Work order -> Please retype the entries that follow exactly as they are, leaving the images behind.

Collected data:

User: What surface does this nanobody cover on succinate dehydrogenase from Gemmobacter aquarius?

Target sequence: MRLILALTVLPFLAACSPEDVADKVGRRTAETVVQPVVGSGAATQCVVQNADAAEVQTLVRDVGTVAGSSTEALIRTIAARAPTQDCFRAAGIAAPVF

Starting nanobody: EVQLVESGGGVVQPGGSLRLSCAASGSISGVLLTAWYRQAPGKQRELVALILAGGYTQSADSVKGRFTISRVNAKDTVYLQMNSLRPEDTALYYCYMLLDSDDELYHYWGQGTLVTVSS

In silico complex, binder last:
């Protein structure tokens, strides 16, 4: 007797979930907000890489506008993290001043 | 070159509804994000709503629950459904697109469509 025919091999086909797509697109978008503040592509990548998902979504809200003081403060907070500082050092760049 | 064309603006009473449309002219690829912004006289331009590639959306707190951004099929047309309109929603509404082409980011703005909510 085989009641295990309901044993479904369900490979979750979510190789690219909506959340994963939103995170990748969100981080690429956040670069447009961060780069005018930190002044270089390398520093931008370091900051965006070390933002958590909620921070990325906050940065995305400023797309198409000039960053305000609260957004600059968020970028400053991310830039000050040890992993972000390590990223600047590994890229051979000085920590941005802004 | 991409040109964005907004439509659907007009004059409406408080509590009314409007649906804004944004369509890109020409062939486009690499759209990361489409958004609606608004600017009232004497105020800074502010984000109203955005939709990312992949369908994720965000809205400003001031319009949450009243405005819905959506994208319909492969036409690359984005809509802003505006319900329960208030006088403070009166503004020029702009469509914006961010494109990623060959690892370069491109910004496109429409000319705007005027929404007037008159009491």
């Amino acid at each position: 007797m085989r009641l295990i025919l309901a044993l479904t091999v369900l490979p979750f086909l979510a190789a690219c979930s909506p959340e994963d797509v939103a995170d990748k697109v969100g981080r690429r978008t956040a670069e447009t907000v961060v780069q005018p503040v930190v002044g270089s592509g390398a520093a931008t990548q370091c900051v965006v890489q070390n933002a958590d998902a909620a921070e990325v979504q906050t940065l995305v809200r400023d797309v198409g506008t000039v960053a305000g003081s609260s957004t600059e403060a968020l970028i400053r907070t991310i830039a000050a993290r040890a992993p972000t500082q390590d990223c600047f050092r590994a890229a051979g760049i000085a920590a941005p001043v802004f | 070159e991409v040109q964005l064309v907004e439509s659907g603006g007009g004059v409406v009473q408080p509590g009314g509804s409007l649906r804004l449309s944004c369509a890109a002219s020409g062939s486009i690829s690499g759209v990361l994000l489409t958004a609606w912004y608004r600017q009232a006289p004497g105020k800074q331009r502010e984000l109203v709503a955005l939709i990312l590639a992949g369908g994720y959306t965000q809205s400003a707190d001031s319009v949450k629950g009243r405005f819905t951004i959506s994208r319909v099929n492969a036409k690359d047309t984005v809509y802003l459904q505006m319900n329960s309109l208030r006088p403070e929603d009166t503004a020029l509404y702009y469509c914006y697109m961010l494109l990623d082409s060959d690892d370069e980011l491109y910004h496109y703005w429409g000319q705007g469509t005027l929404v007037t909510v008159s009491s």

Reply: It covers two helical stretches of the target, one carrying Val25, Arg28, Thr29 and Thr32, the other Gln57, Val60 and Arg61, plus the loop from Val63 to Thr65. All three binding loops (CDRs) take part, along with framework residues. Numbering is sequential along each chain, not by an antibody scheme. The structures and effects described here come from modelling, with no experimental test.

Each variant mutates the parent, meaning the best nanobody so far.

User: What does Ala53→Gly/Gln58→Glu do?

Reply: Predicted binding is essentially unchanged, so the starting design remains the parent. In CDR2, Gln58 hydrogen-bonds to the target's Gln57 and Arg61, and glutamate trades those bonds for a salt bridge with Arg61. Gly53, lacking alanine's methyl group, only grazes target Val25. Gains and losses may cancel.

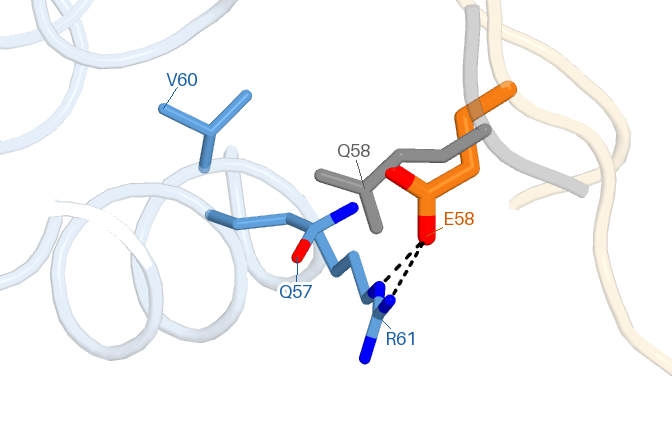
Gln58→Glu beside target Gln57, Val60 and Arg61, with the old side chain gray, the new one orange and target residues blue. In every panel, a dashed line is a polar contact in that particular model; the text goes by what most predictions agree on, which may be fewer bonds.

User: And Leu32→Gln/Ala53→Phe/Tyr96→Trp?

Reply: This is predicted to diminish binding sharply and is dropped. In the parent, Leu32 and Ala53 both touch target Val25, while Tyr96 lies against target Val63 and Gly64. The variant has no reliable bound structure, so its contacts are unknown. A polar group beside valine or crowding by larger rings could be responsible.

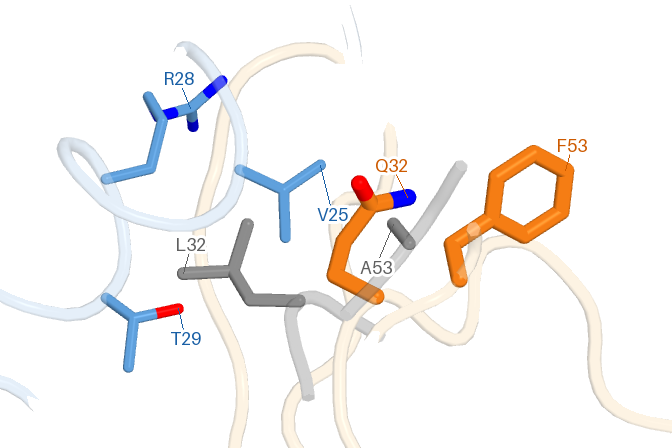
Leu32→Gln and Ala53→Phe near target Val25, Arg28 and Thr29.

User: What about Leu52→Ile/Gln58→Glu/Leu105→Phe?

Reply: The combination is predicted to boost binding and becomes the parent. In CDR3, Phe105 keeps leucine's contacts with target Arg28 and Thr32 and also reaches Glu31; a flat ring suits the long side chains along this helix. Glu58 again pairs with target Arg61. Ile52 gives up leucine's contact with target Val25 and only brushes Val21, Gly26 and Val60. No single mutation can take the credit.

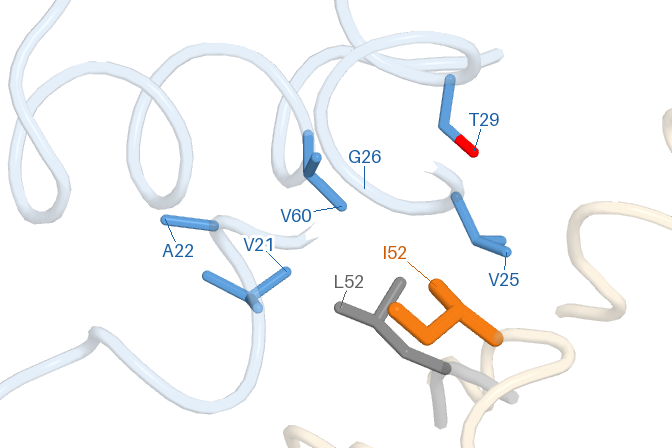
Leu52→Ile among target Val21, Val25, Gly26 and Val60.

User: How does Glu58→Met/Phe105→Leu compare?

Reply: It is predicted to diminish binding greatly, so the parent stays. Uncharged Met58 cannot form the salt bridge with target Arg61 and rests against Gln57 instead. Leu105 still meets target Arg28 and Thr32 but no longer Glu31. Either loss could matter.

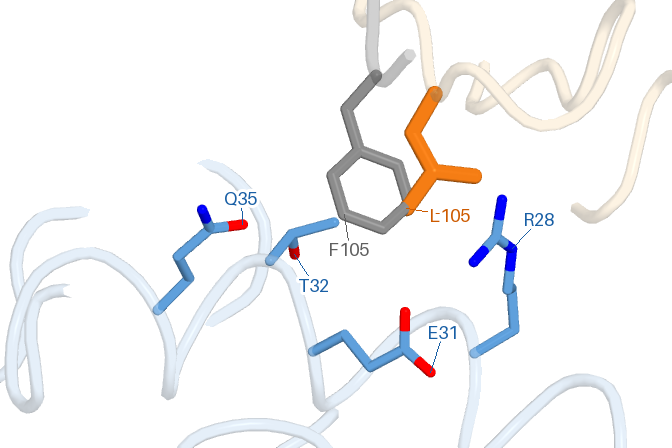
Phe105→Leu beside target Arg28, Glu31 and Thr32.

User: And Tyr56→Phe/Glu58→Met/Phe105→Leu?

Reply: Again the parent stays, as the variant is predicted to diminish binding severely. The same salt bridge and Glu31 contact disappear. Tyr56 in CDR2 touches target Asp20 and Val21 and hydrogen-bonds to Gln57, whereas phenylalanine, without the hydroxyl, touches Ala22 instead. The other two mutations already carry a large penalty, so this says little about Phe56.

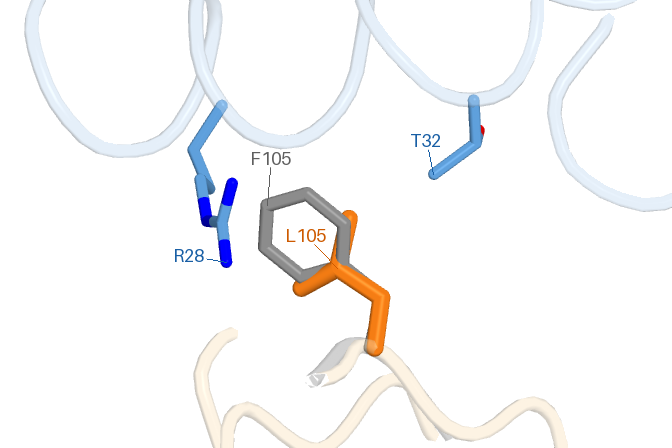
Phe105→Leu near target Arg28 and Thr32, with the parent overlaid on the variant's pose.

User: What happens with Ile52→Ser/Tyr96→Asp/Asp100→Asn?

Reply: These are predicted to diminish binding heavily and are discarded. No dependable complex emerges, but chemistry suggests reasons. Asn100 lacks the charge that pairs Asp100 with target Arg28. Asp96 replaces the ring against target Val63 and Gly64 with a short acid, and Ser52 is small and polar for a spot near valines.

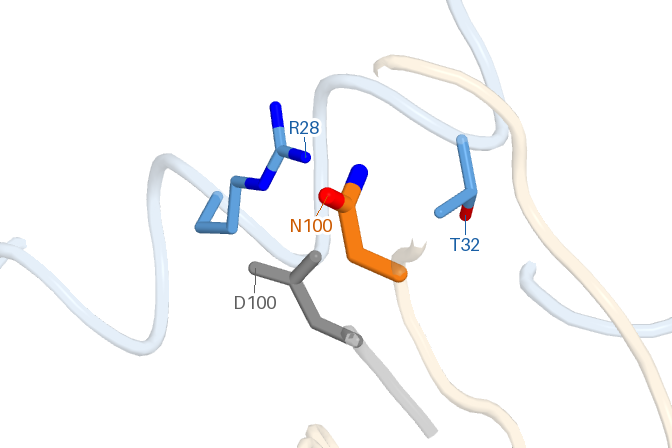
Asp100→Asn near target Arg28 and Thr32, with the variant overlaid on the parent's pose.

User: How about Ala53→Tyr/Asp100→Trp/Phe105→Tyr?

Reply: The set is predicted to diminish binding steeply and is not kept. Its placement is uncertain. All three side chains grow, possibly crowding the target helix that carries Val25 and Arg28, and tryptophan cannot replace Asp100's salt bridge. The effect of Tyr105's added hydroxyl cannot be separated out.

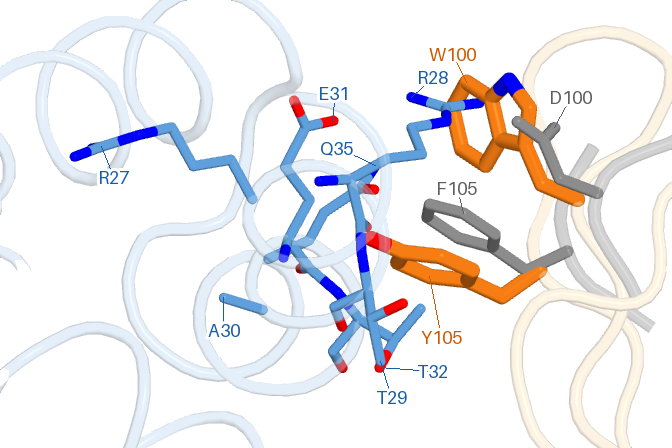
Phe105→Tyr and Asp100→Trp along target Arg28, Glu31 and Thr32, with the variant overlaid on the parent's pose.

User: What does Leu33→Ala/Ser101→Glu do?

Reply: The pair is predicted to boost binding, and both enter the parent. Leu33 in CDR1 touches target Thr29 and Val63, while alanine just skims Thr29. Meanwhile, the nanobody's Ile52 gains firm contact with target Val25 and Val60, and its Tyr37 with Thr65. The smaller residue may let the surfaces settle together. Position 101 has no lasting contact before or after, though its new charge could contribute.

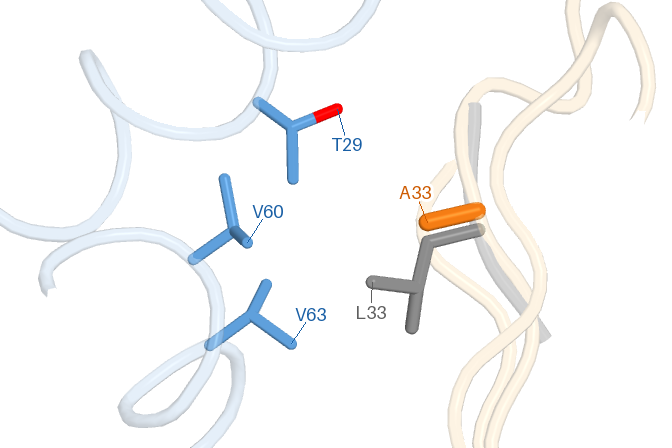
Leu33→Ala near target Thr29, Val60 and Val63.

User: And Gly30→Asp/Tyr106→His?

Written response ->
User: What surface does this nanobody cover on succinate dehydrogenase from Gemmobacter aquarius?

Target sequence: MRLILALTVLPFLAACSPEDVADKVGRRTAETVVQPVVGSGAATQCVVQNADAAEVQTLVRDVGTVAGSSTEALIRTIAARAPTQDCFRAAGIAAPVF

Starting nanobody: EVQLVESGGGVVQPGGSLRLSCAASGSISGVLLTAWYRQAPGKQRELVALILAGGYTQSADSVKGRFTISRVNAKDTVYLQMNSLRPEDTALYYCYMLLDSDDELYHYWGQGTLVTVSS

In silico complex, binder last:
């Protein structure tokens, strides 16, 4: 007797979930907000890489506008993290001043 | 070159509804994000709503629950459904697109469509 025919091999086909797509697109978008503040592509990548998902979504809200003081403060907070500082050092760049 | 064309603006009473449309002219690829912004006289331009590639959306707190951004099929047309309109929603509404082409980011703005909510 085989009641295990309901044993479904369900490979979750979510190789690219909506959340994963939103995170990748969100981080690429956040670069447009961060780069005018930190002044270089390398520093931008370091900051965006070390933002958590909620921070990325906050940065995305400023797309198409000039960053305000609260957004600059968020970028400053991310830039000050040890992993972000390590990223600047590994890229051979000085920590941005802004 | 991409040109964005907004439509659907007009004059409406408080509590009314409007649906804004944004369509890109020409062939486009690499759209990361489409958004609606608004600017009232004497105020800074502010984000109203955005939709990312992949369908994720965000809205400003001031319009949450009243405005819905959506994208319909492969036409690359984005809509802003505006319900329960208030006088403070009166503004020029702009469509914006961010494109990623060959690892370069491109910004496109429409000319705007005027929404007037008159009491």
């Amino acid at each position: 007797m085989r009641l295990i025919l309901a044993l479904t091999v369900l490979p979750f086909l979510a190789a690219c979930s909506p959340e994963d797509v939103a995170d990748k697109v969100g981080r690429r978008t956040a670069e447009t907000v961060v780069q005018p503040v930190v002044g270089s592509g390398a520093a931008t990548q370091c900051v965006v890489q070390n933002a958590d998902a909620a921070e990325v979504q906050t940065l995305v809200r400023d797309v198409g506008t000039v960053a305000g003081s609260s957004t600059e403060a968020l970028i400053r907070t991310i830039a000050a993290r040890a992993p972000t500082q390590d990223c600047f050092r590994a890229a051979g760049i000085a920590a941005p001043v802004f | 070159e991409v040109q964005l064309v907004e439509s659907g603006g007009g004059v409406v009473q408080p509590g009314g509804s409007l649906r804004l449309s944004c369509a890109a002219s020409g062939s486009i690829s690499g759209v990361l994000l489409t958004a609606w912004y608004r600017q009232a006289p004497g105020k800074q331009r502010e984000l109203v709503a955005l939709i990312l590639a992949g369908g994720y959306t965000q809205s400003a707190d001031s319009v949450k629950g009243r405005f819905t951004i959506s994208r319909v099929n492969a036409k690359d047309t984005v809509y802003l459904q505006m319900n329960s309109l208030r006088p403070e929603d009166t503004a020029l509404y702009y469509c914006y697109m961010l494109l990623d082409s060959d690892d370069e980011l491109y910004h496109y703005w429409g000319q705007g469509t005027l929404v007037t909510v008159s009491s």

Reply: It covers two helical stretches of the target, one carrying Val25, Arg28, Thr29 and Thr32, the other Gln57, Val60 and Arg61, plus the loop from Val63 to Thr65. All three binding loops (CDRs) take part, along with framework residues. Numbering is sequential along each chain, not by an antibody scheme. The structures and effects described here come from modelling, with no experimental test.

Each variant mutates the parent, meaning the best nanobody so far.

User: What does Ala53→Gly/Gln58→Glu do?

Reply: Predicted binding is essentially unchanged, so the starting design remains the parent. In CDR2, Gln58 hydrogen-bonds to the target's Gln57 and Arg61, and glutamate trades those bonds for a salt bridge with Arg61. Gly53, lacking alanine's methyl group, only grazes target Val25. Gains and losses may cancel.

Gln58→Glu beside target Gln57, Val60 and Arg61, with the old side chain gray, the new one orange and target residues blue. In every panel, a dashed line is a polar contact in that particular model; the text goes by what most predictions agree on, which may be fewer bonds.

User: And Leu32→Gln/Ala53→Phe/Tyr96→Trp?

Reply: This is predicted to diminish binding sharply and is dropped. In the parent, Leu32 and Ala53 both touch target Val25, while Tyr96 lies against target Val63 and Gly64. The variant has no reliable bound structure, so its contacts are unknown. A polar group beside valine or crowding by larger rings could be responsible.

Leu32→Gln and Ala53→Phe near target Val25, Arg28 and Thr29.

User: What about Leu52→Ile/Gln58→Glu/Leu105→Phe?

Reply: The combination is predicted to boost binding and becomes the parent. In CDR3, Phe105 keeps leucine's contacts with target Arg28 and Thr32 and also reaches Glu31; a flat ring suits the long side chains along this helix. Glu58 again pairs with target Arg61. Ile52 gives up leucine's contact with target Val25 and only brushes Val21, Gly26 and Val60. No single mutation can take the credit.

Leu52→Ile among target Val21, Val25, Gly26 and Val60.

User: How does Glu58→Met/Phe105→Leu compare?

Reply: It is predicted to diminish binding greatly, so the parent stays. Uncharged Met58 cannot form the salt bridge with target Arg61 and rests against Gln57 instead. Leu105 still meets target Arg28 and Thr32 but no longer Glu31. Either loss could matter.

Phe105→Leu beside target Arg28, Glu31 and Thr32.

User: And Tyr56→Phe/Glu58→Met/Phe105→Leu?

Reply: Again the parent stays, as the variant is predicted to diminish binding severely. The same salt bridge and Glu31 contact disappear. Tyr56 in CDR2 touches target Asp20 and Val21 and hydrogen-bonds to Gln57, whereas phenylalanine, without the hydroxyl, touches Ala22 instead. The other two mutations already carry a large penalty, so this says little about Phe56.

Phe105→Leu near target Arg28 and Thr32, with the parent overlaid on the variant's pose.

User: What happens with Ile52→Ser/Tyr96→Asp/Asp100→Asn?

Reply: These are predicted to diminish binding heavily and are discarded. No dependable complex emerges, but chemistry suggests reasons. Asn100 lacks the charge that pairs Asp100 with target Arg28. Asp96 replaces the ring against target Val63 and Gly64 with a short acid, and Ser52 is small and polar for a spot near valines.

Asp100→Asn near target Arg28 and Thr32, with the variant overlaid on the parent's pose.

User: How about Ala53→Tyr/Asp100→Trp/Phe105→Tyr?

Reply: The set is predicted to diminish binding steeply and is not kept. Its placement is uncertain. All three side chains grow, possibly crowding the target helix that carries Val25 and Arg28, and tryptophan cannot replace Asp100's salt bridge. The effect of Tyr105's added hydroxyl cannot be separated out.

Phe105→Tyr and Asp100→Trp along target Arg28, Glu31 and Thr32, with the variant overlaid on the parent's pose.

User: What does Leu33→Ala/Ser101→Glu do?

Reply: The pair is predicted to boost binding, and both enter the parent. Leu33 in CDR1 touches target Thr29 and Val63, while alanine just skims Thr29. Meanwhile, the nanobody's Ile52 gains firm contact with target Val25 and Val60, and its Tyr37 with Thr65. The smaller residue may let the surfaces settle together. Position 101 has no lasting contact before or after, though its new charge could contribute.

Leu33→Ala near target Thr29, Val60 and Val63.

User: And Gly30→Asp/Tyr106→His?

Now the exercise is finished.